Tuesday, September 23, 2008

“THERE’S A DEAD SKUNK IN THE MIDDLE OF THE ROAD…”

9/23/08

One of the prices Democrats are demanding for acceding to the bailout crafted plan by Free Market Hank Paulson and Obsequious Ben Bernanke is a limit on the compensation of the executives who participate in the plan. (Normally, I would be the last guy to argue that the government ought to tell private employers what they should pay their people. However, there is an old adage that says if you take the man’s money you have to do what the man tells you, and never was the application of this adage more obvious.) Most of the other demands that the Democrats have made for their agreement to the plan have met only token resistance, but Free Market Hank is hanging tough on this one. Mr. Paulson says that restricting their executive’s pay would discourage financial institutions from participating in the plan.

Hmm…

Aren’t we being sold this Leviathan as being absolutely necessary to save financial institutions, and the financial system, from seizing up and breaking down? Now Mr. Paulson is telling us that financial institutions might decide not to participate in the program merely because their executives’ pay might become subject to government scrutiny. So how “absolutely necessary” is the plan if institutions can opt out because they don’t like certain provisions of the plan that affect only their top executives? Put another way, taxpayers are being asked to fork over $700 billion (What do you want to be that’s a low number?) but, according to the Treasury, if highly paid executives are asked to maybe take a pay cut they might just say “no” to the money. Just how desperate is this situation anyway?

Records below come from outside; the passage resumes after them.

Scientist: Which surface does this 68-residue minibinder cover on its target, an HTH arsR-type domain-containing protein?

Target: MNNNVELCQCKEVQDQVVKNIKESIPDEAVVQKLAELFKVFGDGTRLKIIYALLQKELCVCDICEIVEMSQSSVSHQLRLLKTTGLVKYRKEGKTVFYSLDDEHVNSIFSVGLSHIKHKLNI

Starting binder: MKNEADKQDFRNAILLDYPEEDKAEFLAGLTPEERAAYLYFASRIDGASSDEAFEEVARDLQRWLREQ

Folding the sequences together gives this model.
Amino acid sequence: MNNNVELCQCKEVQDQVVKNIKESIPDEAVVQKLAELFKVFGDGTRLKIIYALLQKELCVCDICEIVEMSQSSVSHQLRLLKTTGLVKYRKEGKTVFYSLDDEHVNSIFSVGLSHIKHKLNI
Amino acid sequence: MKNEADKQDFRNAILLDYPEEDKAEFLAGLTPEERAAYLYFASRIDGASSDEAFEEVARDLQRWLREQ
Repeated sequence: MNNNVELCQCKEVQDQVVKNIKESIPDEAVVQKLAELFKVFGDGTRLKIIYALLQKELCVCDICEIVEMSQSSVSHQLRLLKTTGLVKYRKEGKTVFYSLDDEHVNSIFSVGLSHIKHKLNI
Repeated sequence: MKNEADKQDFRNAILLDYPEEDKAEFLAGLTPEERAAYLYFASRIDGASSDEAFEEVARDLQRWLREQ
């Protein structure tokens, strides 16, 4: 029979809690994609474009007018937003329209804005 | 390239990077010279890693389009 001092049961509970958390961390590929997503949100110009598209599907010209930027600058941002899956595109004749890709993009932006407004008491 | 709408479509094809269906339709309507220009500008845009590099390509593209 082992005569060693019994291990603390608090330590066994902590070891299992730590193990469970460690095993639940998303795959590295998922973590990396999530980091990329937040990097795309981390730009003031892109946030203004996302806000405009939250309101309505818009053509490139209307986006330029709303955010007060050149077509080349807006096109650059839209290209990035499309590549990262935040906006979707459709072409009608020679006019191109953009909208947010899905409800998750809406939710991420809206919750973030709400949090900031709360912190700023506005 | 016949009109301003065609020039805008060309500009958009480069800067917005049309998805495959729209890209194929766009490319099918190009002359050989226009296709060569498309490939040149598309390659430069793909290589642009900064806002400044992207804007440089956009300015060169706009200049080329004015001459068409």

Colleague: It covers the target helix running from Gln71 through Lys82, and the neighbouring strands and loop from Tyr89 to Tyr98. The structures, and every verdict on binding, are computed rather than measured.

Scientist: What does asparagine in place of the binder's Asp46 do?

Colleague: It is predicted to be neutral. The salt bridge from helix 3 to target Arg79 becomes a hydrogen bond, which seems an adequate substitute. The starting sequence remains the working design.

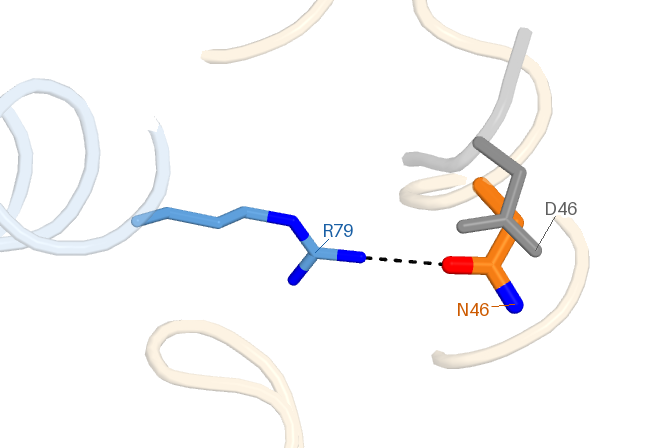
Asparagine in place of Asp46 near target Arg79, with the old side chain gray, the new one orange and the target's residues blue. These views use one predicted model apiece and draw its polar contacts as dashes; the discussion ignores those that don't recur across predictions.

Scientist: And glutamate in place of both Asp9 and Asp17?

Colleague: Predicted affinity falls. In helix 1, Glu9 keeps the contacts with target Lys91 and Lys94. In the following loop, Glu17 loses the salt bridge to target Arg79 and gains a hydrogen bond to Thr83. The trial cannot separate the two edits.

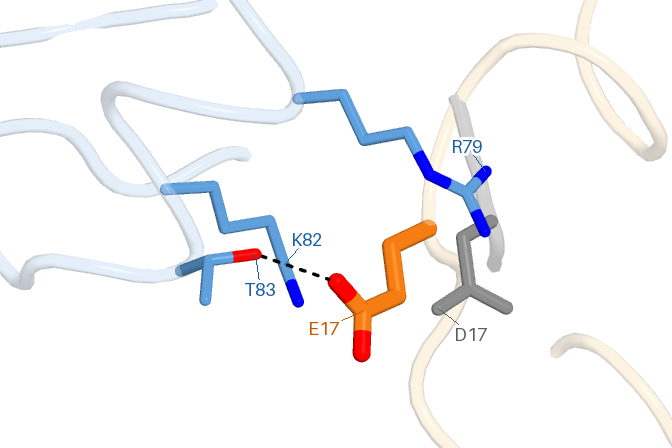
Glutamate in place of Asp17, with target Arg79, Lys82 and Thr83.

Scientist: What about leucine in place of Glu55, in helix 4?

As this morning’s Wall Street Journal reports, some congresspersons are seeking to “call Mr. Paulson’s bluff,” betting that, if the situation is as dire as Free Market Hank and Obsequious Ben say it is, the people who run these institutions will have no choice but to accede to the plan, pay restrictions and all, since the alternative is bankruptcy. But the Journal reports that the Treasury is arguing that “the program isn’t aimed at preventing firms from filing for bankruptcy but is instead supposed to help relieve pressure on firms that are being weighed down by a glut of assets they can’t sell.”

Hmm…

What happened to the “massive failures within days” without the program that Obsequious Ben was talking about last week? Suddenly, the program is not designed to avert “massive failures” and bankruptcies but merely to “help relieve pressure” on Wall Street firms. $700 billion not to prevent cataclysm but merely to relieve what Treasury appears to be arguing is the equivalent of heartburn on Wall Street?

Wall Street’s representatives in Washington, especially the Street’s most visible and obvious tentacle in the executive branch, had better get the story straight or the public’s olfactory sense will detect this deal for what it is.

Here is hoping that the rugged free marketeers who are standing in line for this bailout are so incensed by the idea of giving the government influence over their pay packages that they all opt out of the program, thus ending this latest, and most dangerous, bipartisan flirtation with socialism.